=== RECORD SET ===

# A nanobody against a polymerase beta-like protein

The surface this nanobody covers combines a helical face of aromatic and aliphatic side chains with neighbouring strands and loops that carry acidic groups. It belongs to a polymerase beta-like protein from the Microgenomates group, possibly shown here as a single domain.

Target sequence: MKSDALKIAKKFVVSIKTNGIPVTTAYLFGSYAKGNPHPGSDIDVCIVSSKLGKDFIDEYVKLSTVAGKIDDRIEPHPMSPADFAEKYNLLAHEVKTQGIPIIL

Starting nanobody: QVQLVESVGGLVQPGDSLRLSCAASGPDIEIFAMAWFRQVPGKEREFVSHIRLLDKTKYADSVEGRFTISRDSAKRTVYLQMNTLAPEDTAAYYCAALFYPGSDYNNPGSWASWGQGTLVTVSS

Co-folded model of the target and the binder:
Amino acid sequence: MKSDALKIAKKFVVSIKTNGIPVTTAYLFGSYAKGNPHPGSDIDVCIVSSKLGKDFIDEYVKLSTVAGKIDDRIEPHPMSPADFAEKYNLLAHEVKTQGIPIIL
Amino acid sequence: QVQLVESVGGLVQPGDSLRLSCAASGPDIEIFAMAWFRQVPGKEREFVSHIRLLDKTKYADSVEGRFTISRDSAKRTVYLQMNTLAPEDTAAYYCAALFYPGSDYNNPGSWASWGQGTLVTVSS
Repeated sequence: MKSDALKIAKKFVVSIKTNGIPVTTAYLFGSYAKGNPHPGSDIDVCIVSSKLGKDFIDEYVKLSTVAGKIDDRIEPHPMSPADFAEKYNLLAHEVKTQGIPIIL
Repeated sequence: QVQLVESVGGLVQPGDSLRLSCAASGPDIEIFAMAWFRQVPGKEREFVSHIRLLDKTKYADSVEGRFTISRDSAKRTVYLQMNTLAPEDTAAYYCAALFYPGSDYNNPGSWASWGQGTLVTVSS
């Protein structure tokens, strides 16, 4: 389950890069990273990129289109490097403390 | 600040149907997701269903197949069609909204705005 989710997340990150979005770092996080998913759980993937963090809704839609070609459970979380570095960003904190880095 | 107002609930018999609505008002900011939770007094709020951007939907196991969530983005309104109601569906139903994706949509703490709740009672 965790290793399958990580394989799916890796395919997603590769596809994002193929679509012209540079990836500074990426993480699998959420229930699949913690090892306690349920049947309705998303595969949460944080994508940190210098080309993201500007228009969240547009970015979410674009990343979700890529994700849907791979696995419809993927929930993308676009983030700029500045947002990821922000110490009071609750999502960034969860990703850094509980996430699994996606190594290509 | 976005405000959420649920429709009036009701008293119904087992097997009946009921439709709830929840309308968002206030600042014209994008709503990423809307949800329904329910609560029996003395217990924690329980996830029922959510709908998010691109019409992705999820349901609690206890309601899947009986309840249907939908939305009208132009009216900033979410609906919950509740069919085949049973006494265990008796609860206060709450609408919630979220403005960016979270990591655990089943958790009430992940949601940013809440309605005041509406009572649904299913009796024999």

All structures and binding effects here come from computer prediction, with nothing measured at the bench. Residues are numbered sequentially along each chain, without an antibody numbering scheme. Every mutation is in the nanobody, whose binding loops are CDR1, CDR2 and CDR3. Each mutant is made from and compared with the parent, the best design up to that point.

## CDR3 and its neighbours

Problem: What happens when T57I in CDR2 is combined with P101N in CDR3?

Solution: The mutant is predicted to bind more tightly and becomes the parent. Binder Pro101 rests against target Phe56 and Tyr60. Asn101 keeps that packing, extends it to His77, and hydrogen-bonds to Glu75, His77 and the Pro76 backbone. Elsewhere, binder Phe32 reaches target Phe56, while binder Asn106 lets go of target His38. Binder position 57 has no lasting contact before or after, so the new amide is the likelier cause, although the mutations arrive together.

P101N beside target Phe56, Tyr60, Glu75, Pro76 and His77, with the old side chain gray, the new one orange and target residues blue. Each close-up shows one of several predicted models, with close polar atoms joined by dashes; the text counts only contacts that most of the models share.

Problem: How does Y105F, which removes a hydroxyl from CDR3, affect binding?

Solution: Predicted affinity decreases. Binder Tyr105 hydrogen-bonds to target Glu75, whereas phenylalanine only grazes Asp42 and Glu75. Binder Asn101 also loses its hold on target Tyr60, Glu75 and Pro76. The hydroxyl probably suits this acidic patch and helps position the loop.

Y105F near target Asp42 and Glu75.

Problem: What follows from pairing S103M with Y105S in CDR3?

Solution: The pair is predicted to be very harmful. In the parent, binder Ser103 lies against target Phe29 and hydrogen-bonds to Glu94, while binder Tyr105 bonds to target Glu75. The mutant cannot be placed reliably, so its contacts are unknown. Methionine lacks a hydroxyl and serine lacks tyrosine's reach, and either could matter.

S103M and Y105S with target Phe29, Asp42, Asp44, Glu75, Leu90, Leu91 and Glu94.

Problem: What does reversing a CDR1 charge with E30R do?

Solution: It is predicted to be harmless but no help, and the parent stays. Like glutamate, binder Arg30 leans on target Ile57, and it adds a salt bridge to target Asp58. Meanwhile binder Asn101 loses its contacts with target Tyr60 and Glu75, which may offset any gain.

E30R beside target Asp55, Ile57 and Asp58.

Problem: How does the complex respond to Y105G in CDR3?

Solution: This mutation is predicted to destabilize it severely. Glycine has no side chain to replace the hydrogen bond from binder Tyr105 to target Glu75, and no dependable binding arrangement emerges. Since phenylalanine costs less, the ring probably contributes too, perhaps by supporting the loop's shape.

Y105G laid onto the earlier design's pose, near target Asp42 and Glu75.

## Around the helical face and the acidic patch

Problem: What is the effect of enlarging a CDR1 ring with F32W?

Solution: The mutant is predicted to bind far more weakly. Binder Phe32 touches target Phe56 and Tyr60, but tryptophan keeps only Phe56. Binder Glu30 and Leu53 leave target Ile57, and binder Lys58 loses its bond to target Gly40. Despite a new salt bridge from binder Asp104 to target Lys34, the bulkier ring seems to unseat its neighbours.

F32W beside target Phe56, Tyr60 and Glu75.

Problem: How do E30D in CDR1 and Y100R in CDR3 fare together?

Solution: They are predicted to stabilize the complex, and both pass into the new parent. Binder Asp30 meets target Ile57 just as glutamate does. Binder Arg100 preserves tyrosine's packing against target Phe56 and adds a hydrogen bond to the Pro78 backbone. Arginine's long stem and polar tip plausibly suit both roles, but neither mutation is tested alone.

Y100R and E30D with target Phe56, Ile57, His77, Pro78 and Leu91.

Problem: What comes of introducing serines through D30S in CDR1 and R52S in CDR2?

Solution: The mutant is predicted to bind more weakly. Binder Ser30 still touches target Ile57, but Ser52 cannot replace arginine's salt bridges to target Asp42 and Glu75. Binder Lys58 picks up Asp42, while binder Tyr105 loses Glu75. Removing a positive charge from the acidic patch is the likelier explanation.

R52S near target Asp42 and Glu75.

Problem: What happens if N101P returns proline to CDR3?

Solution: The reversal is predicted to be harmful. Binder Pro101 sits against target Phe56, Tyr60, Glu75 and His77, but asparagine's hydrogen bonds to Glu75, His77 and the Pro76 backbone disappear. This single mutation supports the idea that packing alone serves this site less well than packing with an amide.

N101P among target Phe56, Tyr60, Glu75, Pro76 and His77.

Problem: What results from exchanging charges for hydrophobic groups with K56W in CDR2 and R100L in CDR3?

===

▸ WORK REQUEST:
In exact wording, restate the lines of the data above from the first through the one holding "The surface this", and stop after that line.

▸ RESULT OF THIS TASK:
# A nanobody against a polymerase beta-like protein

The surface this nanobody covers combines a helical face of aromatic and aliphatic side chains with neighbouring strands and loops that carry acidic groups. It belongs to a polymerase beta-like protein from the Microgenomates group, possibly shown here as a single domain.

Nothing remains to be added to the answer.